An exact copy of the lines of the listing below between the "L28→Q with target H22, A23 and W38." line and the "7. S59→P and" line, both included, is the whole answer; please omit the pictures.

LISTED RECORDS ->
┌────────

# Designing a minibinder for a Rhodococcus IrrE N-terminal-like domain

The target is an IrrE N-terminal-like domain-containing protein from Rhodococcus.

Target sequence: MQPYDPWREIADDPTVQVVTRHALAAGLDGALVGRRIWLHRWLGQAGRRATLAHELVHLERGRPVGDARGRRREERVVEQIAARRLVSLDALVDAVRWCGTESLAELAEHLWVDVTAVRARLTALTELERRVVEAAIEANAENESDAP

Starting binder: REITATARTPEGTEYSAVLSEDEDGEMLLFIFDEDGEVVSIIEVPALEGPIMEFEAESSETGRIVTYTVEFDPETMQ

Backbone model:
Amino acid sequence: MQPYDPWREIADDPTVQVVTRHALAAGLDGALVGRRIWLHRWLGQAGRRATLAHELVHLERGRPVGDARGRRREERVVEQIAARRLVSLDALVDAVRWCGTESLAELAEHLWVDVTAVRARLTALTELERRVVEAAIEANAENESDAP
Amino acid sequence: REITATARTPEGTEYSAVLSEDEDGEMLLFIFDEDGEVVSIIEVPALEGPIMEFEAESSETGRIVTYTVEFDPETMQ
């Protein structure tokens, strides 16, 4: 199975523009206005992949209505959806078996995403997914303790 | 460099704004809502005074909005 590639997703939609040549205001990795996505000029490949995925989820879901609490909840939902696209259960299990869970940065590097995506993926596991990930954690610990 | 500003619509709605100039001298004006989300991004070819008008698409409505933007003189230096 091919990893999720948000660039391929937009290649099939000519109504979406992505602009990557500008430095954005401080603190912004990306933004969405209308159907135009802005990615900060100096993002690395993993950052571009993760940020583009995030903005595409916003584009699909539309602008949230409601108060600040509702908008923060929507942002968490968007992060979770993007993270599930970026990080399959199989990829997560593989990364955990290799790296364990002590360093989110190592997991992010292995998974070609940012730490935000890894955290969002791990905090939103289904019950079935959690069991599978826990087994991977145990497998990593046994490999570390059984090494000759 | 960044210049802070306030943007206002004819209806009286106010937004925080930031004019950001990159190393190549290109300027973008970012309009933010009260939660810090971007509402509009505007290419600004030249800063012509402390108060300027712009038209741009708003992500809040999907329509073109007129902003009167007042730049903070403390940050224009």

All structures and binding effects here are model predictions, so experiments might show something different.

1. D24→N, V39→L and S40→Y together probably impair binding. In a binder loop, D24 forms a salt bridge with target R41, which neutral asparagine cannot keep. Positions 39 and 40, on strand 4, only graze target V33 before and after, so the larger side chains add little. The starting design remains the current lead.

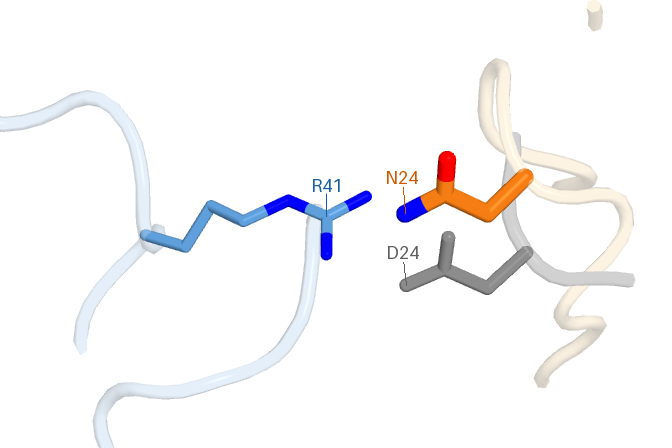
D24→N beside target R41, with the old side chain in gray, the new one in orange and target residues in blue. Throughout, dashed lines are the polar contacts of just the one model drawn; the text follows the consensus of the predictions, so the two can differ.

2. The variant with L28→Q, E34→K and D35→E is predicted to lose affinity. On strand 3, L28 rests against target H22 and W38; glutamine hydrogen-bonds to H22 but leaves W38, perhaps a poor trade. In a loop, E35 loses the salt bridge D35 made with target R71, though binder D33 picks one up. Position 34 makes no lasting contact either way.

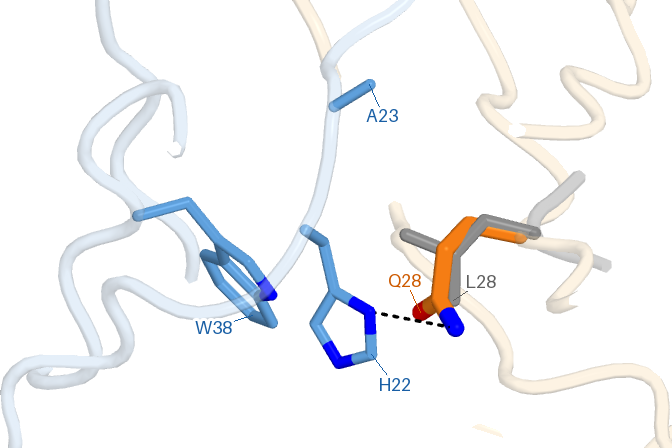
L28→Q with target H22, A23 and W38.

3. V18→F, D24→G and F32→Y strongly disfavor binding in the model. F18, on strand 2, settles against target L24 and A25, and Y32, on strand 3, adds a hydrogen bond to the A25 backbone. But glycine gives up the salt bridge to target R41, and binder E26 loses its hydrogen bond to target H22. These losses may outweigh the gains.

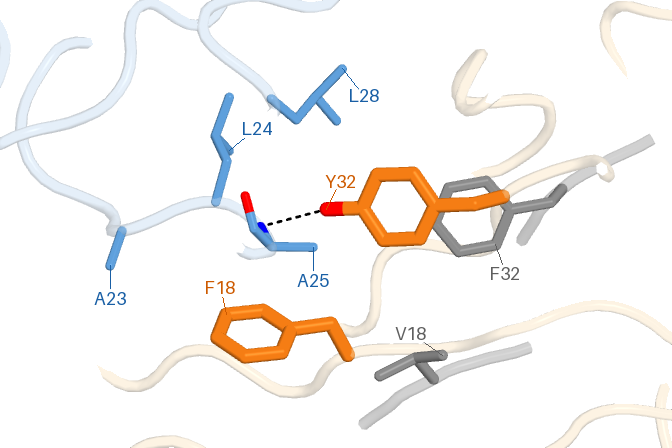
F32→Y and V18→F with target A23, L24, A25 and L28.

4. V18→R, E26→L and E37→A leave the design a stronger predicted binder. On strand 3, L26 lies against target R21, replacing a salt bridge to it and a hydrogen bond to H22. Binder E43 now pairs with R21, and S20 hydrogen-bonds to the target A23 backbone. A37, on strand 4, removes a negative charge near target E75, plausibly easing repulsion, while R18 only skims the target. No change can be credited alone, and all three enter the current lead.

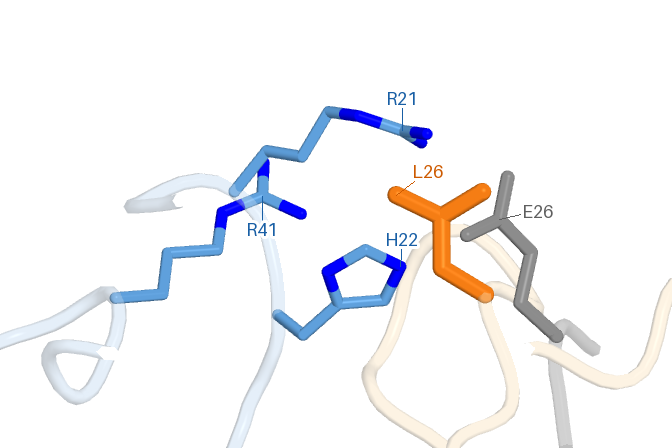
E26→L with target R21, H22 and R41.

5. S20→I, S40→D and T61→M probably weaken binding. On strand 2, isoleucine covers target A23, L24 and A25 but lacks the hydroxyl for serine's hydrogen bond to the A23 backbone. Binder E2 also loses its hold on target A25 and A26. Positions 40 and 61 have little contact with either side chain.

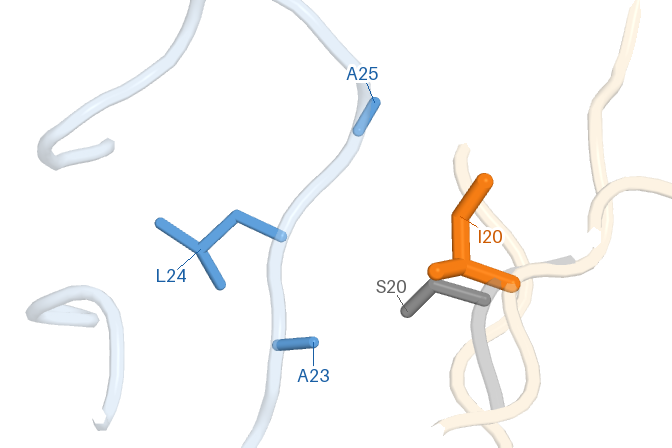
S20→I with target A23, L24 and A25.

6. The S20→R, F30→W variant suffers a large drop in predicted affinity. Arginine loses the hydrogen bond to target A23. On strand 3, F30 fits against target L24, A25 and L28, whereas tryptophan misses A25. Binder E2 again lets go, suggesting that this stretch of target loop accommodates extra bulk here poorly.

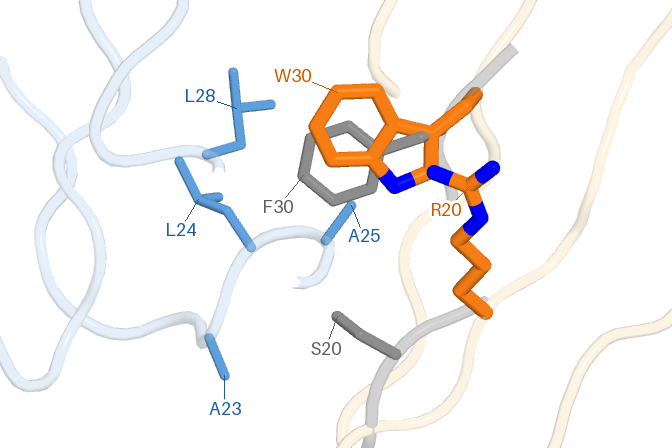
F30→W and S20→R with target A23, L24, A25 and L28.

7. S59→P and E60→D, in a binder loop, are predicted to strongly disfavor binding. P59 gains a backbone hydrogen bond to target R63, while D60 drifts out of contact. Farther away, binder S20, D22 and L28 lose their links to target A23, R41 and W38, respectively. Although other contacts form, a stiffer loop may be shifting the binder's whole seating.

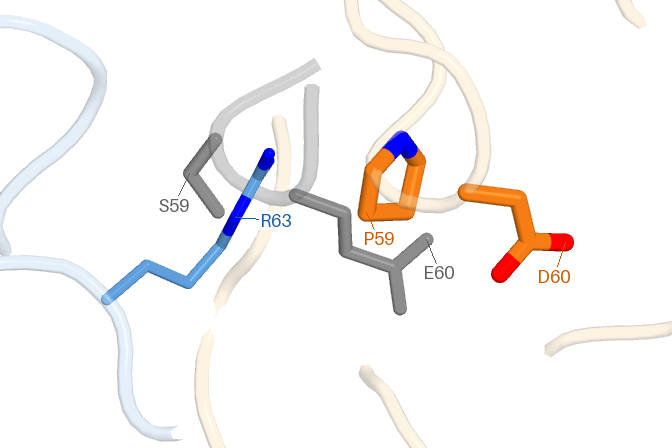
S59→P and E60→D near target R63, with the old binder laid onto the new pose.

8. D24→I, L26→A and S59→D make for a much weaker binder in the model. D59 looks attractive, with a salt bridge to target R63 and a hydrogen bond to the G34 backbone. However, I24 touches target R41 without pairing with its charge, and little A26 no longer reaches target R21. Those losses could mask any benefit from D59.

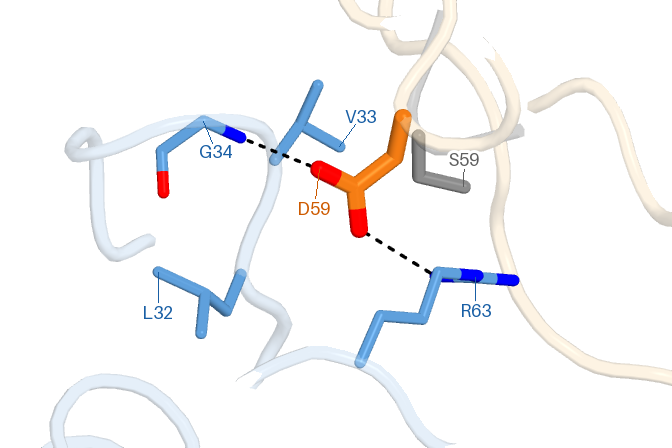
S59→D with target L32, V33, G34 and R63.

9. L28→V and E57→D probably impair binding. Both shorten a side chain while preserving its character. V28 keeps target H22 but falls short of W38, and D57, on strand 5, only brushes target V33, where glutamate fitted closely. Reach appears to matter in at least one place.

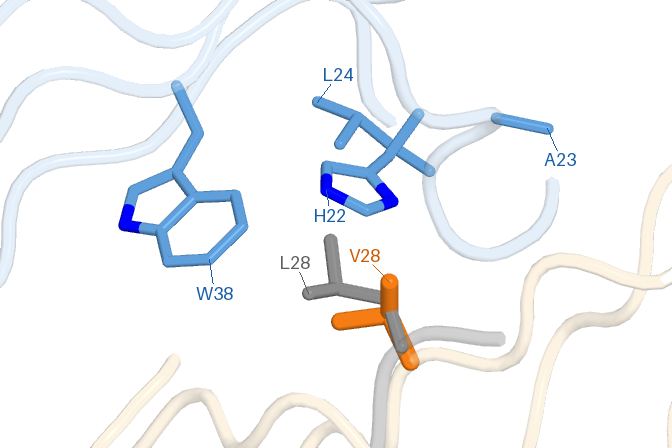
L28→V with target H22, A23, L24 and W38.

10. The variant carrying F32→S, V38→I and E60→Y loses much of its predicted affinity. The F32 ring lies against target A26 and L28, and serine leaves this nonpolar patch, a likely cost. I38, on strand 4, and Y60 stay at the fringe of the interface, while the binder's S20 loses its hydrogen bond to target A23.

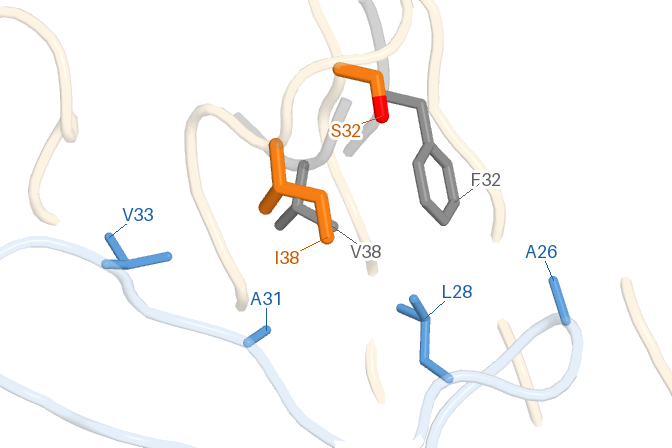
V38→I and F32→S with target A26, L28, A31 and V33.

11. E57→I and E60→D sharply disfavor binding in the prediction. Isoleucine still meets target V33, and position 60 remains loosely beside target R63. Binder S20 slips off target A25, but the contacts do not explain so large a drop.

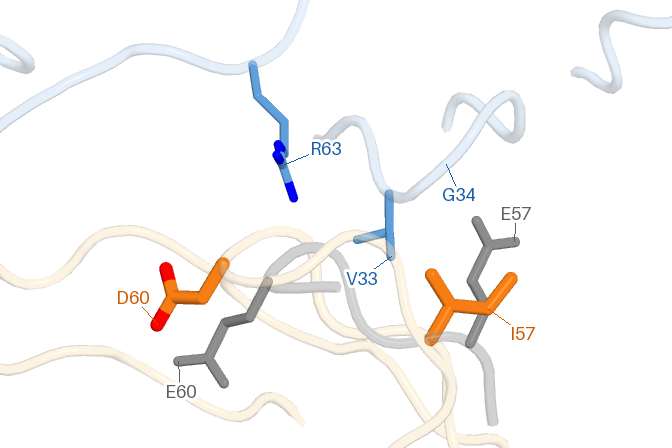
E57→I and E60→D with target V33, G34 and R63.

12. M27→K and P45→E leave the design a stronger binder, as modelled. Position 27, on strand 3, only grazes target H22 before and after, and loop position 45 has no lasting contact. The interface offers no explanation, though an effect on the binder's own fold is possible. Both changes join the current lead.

└────────

EXERCISE OUTPUT ->
L28→Q with target H22, A23 and W38.

3. V18→F, D24→G and F32→Y strongly disfavor binding in the model. F18, on strand 2, settles against target L24 and A25, and Y32, on strand 3, adds a hydrogen bond to the A25 backbone. But glycine gives up the salt bridge to target R41, and binder E26 loses its hydrogen bond to target H22. These losses may outweigh the gains.

F32→Y and V18→F with target A23, L24, A25 and L28.

4. V18→R, E26→L and E37→A leave the design a stronger predicted binder. On strand 3, L26 lies against target R21, replacing a salt bridge to it and a hydrogen bond to H22. Binder E43 now pairs with R21, and S20 hydrogen-bonds to the target A23 backbone. A37, on strand 4, removes a negative charge near target E75, plausibly easing repulsion, while R18 only skims the target. No change can be credited alone, and all three enter the current lead.

E26→L with target R21, H22 and R41.

5. S20→I, S40→D and T61→M probably weaken binding. On strand 2, isoleucine covers target A23, L24 and A25 but lacks the hydroxyl for serine's hydrogen bond to the A23 backbone. Binder E2 also loses its hold on target A25 and A26. Positions 40 and 61 have little contact with either side chain.

S20→I with target A23, L24 and A25.

6. The S20→R, F30→W variant suffers a large drop in predicted affinity. Arginine loses the hydrogen bond to target A23. On strand 3, F30 fits against target L24, A25 and L28, whereas tryptophan misses A25. Binder E2 again lets go, suggesting that this stretch of target loop accommodates extra bulk here poorly.

F30→W and S20→R with target A23, L24, A25 and L28.

7. S59→P and E60→D, in a binder loop, are predicted to strongly disfavor binding. P59 gains a backbone hydrogen bond to target R63, while D60 drifts out of contact. Farther away, binder S20, D22 and L28 lose their links to target A23, R41 and W38, respectively. Although other contacts form, a stiffer loop may be shifting the binder's whole seating.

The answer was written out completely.